This is the final article in a three-part series exploring the relative project value of people, process and tools. The first instalment, ‘The People Premium,’ discussed the attributes of people that make them indispensable to project work, but can also cause problems. The second article, ‘Processes for People,’ looked at the role of processes in compensating for human shortcomings. This final installment explores the role of tools in making people and the processes that support them more efficient.
Processes help people a project’s most precious resource work their magic by mitigating their human shortcomings. However, while people can sometimes efficiently execute processes, this is not always the case. Many processes can have a negative impact on individual effectiveness, and some processes are so tedious as to become a source of new problems, even as they solve others. In these cases, tools are the key to making our people more efficient and effective at executing the processes that support them.
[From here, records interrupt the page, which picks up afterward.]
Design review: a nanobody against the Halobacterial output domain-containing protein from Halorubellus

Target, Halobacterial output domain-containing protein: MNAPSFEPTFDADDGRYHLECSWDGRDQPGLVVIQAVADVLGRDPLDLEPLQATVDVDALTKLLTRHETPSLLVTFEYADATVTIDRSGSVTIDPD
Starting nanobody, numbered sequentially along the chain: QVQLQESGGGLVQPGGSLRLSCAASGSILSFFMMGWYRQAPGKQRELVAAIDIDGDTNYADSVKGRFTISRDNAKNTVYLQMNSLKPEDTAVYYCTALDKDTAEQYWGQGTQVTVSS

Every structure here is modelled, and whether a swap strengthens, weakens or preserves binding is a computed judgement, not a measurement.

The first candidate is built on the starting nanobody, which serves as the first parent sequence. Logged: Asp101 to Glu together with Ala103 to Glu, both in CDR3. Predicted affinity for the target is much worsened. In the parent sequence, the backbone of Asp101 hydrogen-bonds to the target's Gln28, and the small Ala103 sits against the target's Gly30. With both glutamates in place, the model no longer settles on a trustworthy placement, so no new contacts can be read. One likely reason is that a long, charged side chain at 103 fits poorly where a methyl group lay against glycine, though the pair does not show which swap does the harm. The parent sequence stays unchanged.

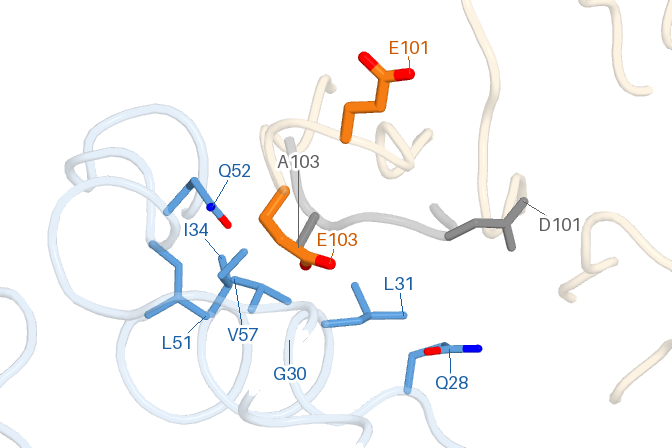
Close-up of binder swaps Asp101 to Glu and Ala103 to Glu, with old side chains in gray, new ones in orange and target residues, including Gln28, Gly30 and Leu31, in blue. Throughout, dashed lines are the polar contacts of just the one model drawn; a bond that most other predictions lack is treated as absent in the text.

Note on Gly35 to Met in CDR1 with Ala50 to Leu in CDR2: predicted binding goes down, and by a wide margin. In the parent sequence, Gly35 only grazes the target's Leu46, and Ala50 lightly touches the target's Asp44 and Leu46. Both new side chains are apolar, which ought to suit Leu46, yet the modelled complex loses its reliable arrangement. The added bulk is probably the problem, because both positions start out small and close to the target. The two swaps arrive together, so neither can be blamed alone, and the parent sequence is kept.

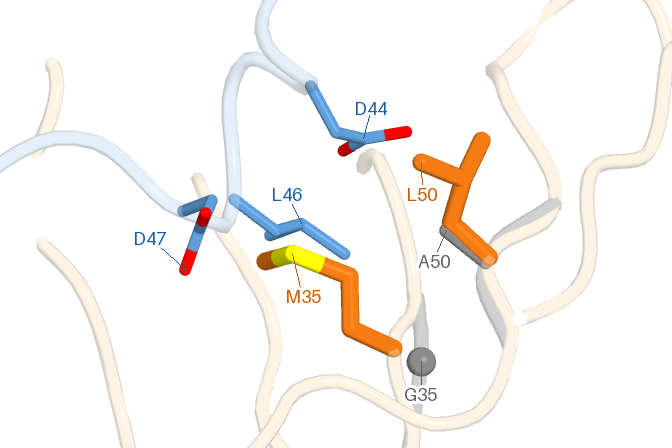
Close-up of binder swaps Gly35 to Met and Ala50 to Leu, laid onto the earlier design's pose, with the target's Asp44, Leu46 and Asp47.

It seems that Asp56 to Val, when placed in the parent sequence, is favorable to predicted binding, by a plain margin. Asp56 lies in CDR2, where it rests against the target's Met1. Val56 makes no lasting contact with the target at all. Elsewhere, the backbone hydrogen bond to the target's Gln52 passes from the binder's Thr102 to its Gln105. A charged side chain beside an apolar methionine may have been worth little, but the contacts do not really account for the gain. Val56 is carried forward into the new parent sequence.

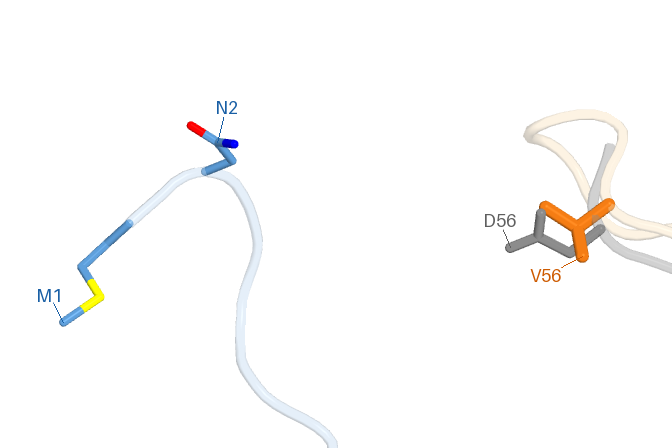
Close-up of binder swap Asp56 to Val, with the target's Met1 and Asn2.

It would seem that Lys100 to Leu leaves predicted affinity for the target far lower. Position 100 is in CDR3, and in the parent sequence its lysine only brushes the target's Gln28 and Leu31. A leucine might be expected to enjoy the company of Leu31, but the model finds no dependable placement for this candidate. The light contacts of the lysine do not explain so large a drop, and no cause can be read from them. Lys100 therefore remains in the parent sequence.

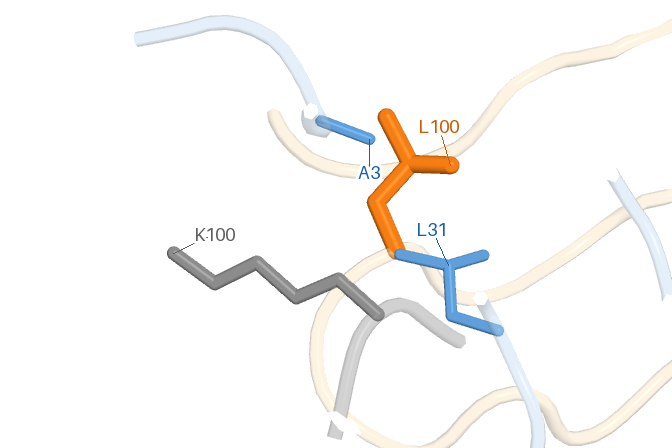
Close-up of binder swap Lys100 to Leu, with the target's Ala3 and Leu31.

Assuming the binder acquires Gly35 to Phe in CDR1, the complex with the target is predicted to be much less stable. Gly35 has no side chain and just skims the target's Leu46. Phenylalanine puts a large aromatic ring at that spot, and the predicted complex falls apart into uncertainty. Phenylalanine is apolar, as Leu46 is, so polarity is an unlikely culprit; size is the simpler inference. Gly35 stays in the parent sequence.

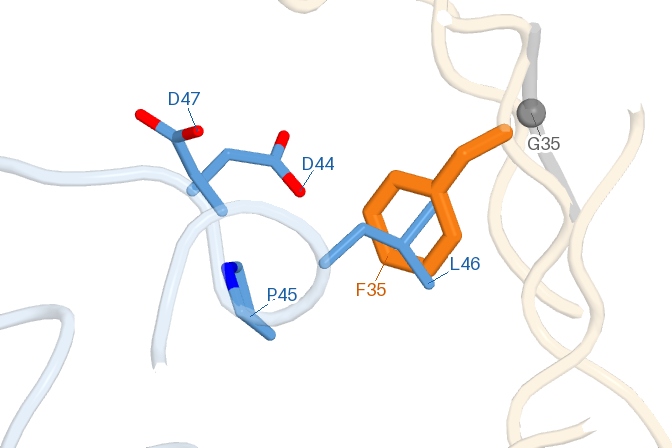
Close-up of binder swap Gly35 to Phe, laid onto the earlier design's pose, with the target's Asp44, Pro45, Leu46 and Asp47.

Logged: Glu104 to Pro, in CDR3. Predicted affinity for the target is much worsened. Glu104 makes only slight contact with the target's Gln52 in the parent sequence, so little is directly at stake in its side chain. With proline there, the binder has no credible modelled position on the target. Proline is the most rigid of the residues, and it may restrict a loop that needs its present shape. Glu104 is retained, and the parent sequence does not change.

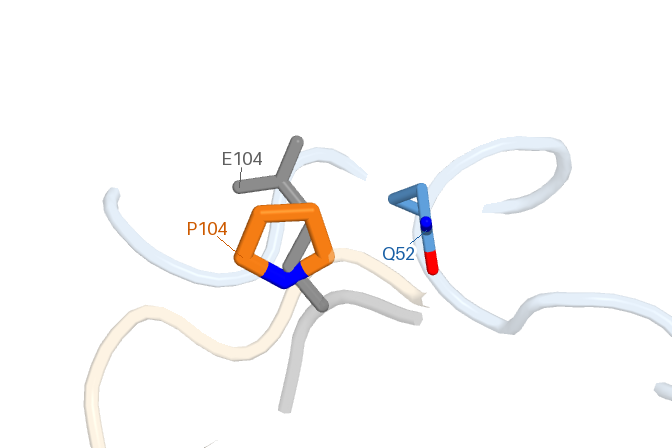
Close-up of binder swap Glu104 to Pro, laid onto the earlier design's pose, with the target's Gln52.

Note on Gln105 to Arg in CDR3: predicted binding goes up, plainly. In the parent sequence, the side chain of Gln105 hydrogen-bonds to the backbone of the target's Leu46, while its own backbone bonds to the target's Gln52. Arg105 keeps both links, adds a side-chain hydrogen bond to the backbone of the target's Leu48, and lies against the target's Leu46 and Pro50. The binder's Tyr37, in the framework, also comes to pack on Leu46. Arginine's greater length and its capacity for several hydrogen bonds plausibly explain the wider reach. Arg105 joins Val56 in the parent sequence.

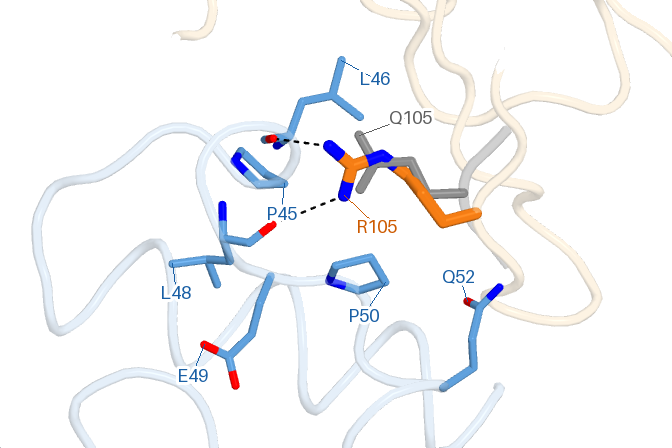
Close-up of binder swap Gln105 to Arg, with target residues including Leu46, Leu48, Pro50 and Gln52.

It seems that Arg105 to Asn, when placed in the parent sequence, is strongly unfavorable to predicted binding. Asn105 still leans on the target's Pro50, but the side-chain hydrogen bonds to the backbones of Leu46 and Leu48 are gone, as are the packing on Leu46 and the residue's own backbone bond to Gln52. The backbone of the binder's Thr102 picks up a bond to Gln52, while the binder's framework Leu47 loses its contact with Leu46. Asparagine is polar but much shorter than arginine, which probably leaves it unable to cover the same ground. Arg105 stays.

Tools have two primary functions, to leverage or magnify people’s effort, making them more efficient, and to replace human effort when a tool can do the job more effectively. Some tools have as their focus one of these things, but most tools combine elements of both.
A compiler is a good example of a tool that primarily leverages human effort. Decades ago, people wrote the actual code that ran on the computer’s processor. This was an incredibly time-consuming proposition, as the programmer conceived of the actions the computer needed to take, and decomposed them down into the individual 1′s and 0′s that were required to make it happen.
Compilers magnify the amount of work programmers can do by allowing them to work at a higher level of abstraction, spending more of their time analyzing the problem at hand and applying their intellect to solving it, while the compiler translates each line of high-level code into dozens (or hundreds) of commands to the computer.
The Internet provides a good example of a tool that actually replaces human effort. When you want to view a certain website, all you need to know is its address (its URL Universal Resource Locator). There is no need to think about how to get from wherever you are on the Internet to the location of the website you want to visit. After you provide the URL, the computers of the Internet work together to figure out where the pages for that site reside, and how to route your request to that location and its responses back to you.
Eliminating the need for people to understand the details of the Internet, has opened the World Wide Web to use by average people around the world. This is only possible because the Internet does that work invisibly, without any input from the user, other than the URL.
When Do We Need Tools?
Contrary to what many toolmakers would have us believe, we do not need a tool for every job. Many of the tasks we do on a daily basis yield very nicely to people’s capabilities and effective processes. But at the same time, we should always be on the lookout for cases where a tool could make people or their processes more efficient. We can leverage our understanding of the two primary functions of tools to help us to identify cases where a tool may be helpful.
Are there time-sinks in our processes? Look carefully at the specific steps and tasks that your people spend their time on. Peoples’ strengths revolve around exercising their creativity and intellect. Do your people spend the bulk of their time on creative aspects of the work? Or are there more mundane activities that drain their effort?
When a process demands that people spend significant time on non-creative steps, it is a candidate for a tool. Look for a tool that will magnify people’s effort on the mundane activities, allowing them to spend less time on them, and more time on the more challenging aspects of their work. Not only will such a tool make people more efficient, but it will also improve the quality of their work-life, as they spend their efforts on more interesting and challenging work.
Are there processes that don’t need human intervention at all? The analysis described above can sometimes yield an important discovery; that there is no aspect of the work that requires a person’s unique abilities. In that case, the entire job becomes a candidate for automation. If the appropriate tool can be found, our people’s time can be redirected to more important in interesting work.
Tools and Processes
Any time a tool is adopted, it will necessitate process changes. For example, adoption of a code control tool will require that developers check code out of the repository to work on it, and check it in when they are done. This example is of a relatively minor process change; one that is clearly warranted by the significant benefits that the tool provides.
But the process changes that are required by any specific tool is an important consideration. If a tool requires that we make significant changes to our processes, then we need to pause to consider if we should adopt that tool and its required process changes. How will those changes affect our people? Will the new process support the people’s work (the key function of a process)? Will the people be able to perform the new process? Do they have the time? Do they possess the requisite skills and knowledge? Does the process support the organization’s objectives?
We must always remember that the role of tools is to support people and their processes, making them efficient and effective. Any tool that reduces effectiveness or efficiency is not worth adopting, and should be rejected.
Conclusion
Our projects depend on a triad of things in order to run well. We depend on our People (who provide the creativity and intellect), our processes (that compensate for people’s weaknesses), and our tools (that make our people and their processes efficient). There is a definite hierarchy in that triad, with people being supreme, and tools in a supporting role for both people and processes.
We need people, processes and tools (just as a three-legged stool needs all three of its legs). Ensuring the success of our projects requires that we always keep these three elements properly balanced.